小道士大笑:“你是我的夫人,自然便是這太清院的女主人。若雪,這裡的一切,包括我,都是你的,全是你的。”
許若雪*了一聲,痴痴地說道:“就像做夢一樣,我竟然有了這麼美的宅子。嘖嘖,住在這,我每晚睡覺都會笑出聲。”

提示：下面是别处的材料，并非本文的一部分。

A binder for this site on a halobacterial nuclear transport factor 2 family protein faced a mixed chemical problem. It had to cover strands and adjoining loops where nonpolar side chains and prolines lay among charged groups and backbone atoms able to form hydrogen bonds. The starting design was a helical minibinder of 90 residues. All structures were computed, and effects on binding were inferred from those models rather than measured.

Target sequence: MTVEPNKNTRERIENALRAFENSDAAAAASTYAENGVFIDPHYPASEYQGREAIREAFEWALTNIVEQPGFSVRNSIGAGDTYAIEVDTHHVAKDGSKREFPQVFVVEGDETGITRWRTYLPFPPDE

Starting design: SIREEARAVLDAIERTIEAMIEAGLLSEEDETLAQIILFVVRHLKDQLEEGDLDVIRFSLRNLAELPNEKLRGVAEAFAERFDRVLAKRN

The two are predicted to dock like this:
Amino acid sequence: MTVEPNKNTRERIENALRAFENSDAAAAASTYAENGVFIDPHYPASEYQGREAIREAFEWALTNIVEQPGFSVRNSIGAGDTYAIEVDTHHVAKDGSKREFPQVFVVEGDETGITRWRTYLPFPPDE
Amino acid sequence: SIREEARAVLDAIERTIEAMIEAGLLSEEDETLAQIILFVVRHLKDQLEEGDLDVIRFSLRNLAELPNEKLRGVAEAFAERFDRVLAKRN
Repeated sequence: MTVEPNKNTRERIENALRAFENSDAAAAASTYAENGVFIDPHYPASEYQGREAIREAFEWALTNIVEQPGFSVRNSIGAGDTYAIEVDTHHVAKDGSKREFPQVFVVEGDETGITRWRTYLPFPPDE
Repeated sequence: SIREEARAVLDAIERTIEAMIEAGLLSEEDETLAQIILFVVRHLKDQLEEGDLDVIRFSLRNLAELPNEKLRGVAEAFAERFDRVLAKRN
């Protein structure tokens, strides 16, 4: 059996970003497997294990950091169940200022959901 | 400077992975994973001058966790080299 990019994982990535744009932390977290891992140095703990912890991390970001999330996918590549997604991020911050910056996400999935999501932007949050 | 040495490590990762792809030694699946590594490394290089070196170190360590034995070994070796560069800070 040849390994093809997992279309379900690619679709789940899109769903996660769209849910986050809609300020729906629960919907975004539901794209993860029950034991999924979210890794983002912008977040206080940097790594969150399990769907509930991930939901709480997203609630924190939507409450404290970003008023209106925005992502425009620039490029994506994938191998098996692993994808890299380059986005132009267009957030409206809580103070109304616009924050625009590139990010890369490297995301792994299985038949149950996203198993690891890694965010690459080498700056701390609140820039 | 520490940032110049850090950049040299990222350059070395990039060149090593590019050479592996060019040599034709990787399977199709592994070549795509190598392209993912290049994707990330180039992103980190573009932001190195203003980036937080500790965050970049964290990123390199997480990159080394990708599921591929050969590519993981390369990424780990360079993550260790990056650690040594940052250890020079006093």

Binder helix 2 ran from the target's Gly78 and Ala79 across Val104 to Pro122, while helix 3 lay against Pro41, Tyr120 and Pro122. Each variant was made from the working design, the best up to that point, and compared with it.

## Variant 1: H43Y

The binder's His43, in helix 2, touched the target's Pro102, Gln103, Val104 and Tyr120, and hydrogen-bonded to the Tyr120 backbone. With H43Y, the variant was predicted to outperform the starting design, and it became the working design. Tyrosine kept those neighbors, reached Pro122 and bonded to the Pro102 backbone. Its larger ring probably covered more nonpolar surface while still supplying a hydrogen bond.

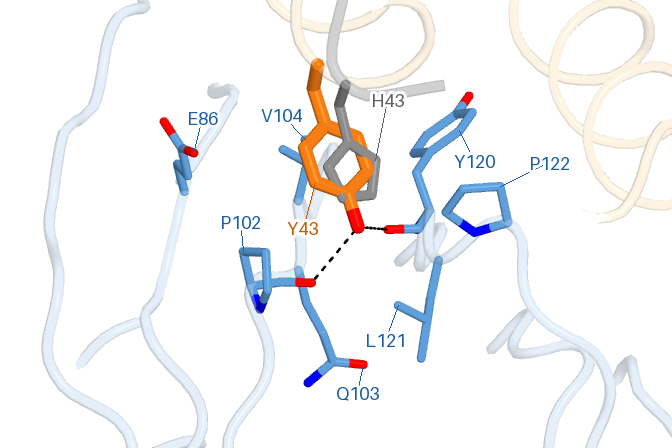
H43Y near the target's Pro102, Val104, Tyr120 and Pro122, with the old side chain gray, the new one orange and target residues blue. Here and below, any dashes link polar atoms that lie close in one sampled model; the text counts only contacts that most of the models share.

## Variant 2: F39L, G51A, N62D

兩人依偎了片刻後,小道士問:“夫人,你現在再猜一下,這宅子花了多少銀兩?”
許若雪斷然說道:“最少黃金千兩,少一兩都不行!”
小道士笑了:“夫人,你覺得,為夫能拿得出千兩黃金?”
“對啊,”許若雪恍然大悟:“死道士,你哪來的那麼多錢?”
小道士終忍不住大笑,他得意地說道:“哈哈,猜獵了,大錯特錯。這宅子才沒有花去黃金千兩,才花了,黃金九十五兩!”
許若雪大驚,驚得跳了起來:“不可能,絕不可能!”
小道士得意至極:“確實如此。”
許若雪不敢置信:“夫君,你便是犧牲色相,也便宜不了那麼多啊。”
小道士笑道:“夫人你太高看我了,我大宋最貴的花魁,怕也不值這麼多錢啊。這錢是夫君憑本事省下來的,其中的緣故,我現在說給夫人聽。說起來,這可是我一生中最得意的事之一。話說……”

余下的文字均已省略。